A string of events have led to him being much more aware including a trip to the neurologist, his dad bugging him about them for a while (thankfully he's stopped), and his general curiousity.

Anyhow, as he was putting on his shoes this morning he was having a hard time. He has this tic where he wants to snap his toes much like people snap their fingers, rubbing his big toe and the toe beside it together to try and make a noise. He sorted of tenses up all his other toes when he does it too. He had one shoe on and was trying to wait the tics out to put the other one on.

Now he won't wear socks and won't properly fasten his shoes because he can't tic right when he does. I can't wait for school to be out so he can have a flip flop summer.

So anyway he says to me, "Mommy, why don't the 'feels like it stuff' (thats what he calls his tics) just go away? Does everybody have 'feels like it stuff'?"

I said "Not everybody"

To which he replies, "I knew it, nobody else in my class has 'feels like it stuff.' It's not fair!"

It broke my heart, because up until recently it never seemed to bother him. I guess we couldn't live in ignorant bliss forever, but I really need help figuring out how to explain this in terms my 5 year old understand and be able to deal with.

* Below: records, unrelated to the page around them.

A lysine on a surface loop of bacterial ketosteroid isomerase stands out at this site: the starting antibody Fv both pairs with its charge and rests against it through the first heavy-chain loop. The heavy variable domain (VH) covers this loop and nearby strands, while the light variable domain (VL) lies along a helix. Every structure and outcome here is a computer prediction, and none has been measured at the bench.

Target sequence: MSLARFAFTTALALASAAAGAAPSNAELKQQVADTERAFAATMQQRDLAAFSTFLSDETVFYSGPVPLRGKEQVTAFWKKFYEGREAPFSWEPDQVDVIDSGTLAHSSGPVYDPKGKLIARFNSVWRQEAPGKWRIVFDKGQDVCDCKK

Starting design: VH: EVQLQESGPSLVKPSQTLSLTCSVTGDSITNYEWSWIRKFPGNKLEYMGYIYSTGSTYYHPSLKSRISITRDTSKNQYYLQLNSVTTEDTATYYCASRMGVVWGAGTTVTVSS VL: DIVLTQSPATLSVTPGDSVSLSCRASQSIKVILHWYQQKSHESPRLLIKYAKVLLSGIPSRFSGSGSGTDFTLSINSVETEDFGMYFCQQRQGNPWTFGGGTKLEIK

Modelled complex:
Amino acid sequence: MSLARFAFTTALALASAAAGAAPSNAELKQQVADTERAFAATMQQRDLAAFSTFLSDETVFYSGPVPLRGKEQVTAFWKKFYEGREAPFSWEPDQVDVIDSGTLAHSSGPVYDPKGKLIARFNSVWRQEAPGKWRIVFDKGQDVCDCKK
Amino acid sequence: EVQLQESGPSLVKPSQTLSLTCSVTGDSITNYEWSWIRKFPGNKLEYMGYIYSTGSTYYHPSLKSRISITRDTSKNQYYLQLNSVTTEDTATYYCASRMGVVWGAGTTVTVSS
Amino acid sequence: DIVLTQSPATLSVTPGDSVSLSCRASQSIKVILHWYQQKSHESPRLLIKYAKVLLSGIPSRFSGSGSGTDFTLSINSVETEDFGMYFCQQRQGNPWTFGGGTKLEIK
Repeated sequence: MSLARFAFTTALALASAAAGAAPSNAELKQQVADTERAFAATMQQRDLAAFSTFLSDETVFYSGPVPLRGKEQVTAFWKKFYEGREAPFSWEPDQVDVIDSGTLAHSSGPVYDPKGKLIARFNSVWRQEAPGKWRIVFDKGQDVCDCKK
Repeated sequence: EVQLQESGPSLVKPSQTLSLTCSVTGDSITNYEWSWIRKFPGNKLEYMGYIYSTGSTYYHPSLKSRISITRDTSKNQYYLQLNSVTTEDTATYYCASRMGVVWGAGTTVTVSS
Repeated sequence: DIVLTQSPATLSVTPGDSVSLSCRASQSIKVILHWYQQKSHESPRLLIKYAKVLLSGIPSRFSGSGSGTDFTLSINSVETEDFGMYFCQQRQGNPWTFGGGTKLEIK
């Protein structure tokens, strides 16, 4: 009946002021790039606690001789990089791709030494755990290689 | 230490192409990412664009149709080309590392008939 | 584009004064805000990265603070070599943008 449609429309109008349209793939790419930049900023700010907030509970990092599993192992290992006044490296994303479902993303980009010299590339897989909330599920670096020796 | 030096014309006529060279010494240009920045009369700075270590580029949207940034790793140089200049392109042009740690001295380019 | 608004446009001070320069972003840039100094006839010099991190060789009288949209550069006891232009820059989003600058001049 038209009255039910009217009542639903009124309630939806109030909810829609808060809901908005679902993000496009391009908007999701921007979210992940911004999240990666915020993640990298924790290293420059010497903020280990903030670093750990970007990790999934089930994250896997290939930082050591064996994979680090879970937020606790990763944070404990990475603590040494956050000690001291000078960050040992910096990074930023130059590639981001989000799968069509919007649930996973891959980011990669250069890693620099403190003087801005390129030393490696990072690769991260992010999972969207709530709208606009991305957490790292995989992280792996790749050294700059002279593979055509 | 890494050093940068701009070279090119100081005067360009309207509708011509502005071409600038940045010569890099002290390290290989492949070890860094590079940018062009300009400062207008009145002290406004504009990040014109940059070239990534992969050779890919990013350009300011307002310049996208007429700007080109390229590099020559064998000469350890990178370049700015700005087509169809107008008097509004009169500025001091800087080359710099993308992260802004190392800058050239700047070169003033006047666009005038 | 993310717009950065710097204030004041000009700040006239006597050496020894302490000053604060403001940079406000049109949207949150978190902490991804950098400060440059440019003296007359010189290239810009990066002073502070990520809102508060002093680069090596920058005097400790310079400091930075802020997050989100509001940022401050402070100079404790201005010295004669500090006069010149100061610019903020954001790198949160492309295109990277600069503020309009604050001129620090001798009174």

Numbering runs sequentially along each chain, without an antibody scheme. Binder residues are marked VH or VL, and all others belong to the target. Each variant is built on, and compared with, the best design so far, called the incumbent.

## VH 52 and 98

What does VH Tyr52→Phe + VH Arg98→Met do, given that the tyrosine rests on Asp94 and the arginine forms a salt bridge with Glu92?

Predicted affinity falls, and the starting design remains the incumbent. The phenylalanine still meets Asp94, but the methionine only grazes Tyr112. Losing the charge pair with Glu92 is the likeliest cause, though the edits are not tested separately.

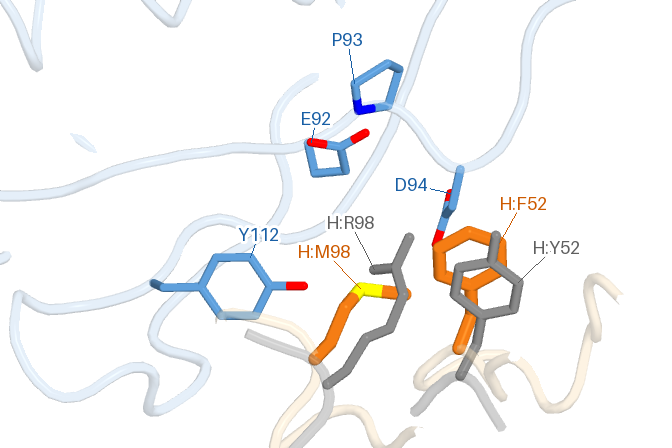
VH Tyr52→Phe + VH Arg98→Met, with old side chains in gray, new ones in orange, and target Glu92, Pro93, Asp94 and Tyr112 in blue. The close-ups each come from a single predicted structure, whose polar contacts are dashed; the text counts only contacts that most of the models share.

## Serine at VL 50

Dana - posted on 06/15/2010




I know how you feel. My son is 9 and his tics started around 5/6 yrs old. He was always aware of them from the start, although it never seemed to bother him. When he was diagnosed I told him he has TS and tried to explain it the best I could for him to understand.
A couple of months ago Matthew asked me when his tics were going to go away. So, it's just now that he's really understanding that he'll always have them. Try reading him the book Tic Talk: Living with Tourettes Syndrome by Dylan Peters. I had to request it from our library but it was worth it. Matthew liked the book because it was written by a child. I also have him in a counseling group that is made up of boys his age. Each child has an issue they are dealing with such as deafness, autism, etc. Even though non have TS, Matthew sees that everyone is dealing with something and they share feelings and ideas on how to handle things that are bothering them. He loves going to the group! Hope this helps. Your son is right, it's not fair, and it sucks (to put it bluntly), but my husband and I keep telling our kids that life is what you make of it, do your best and keep your chin up. Things always seem to work out somehow.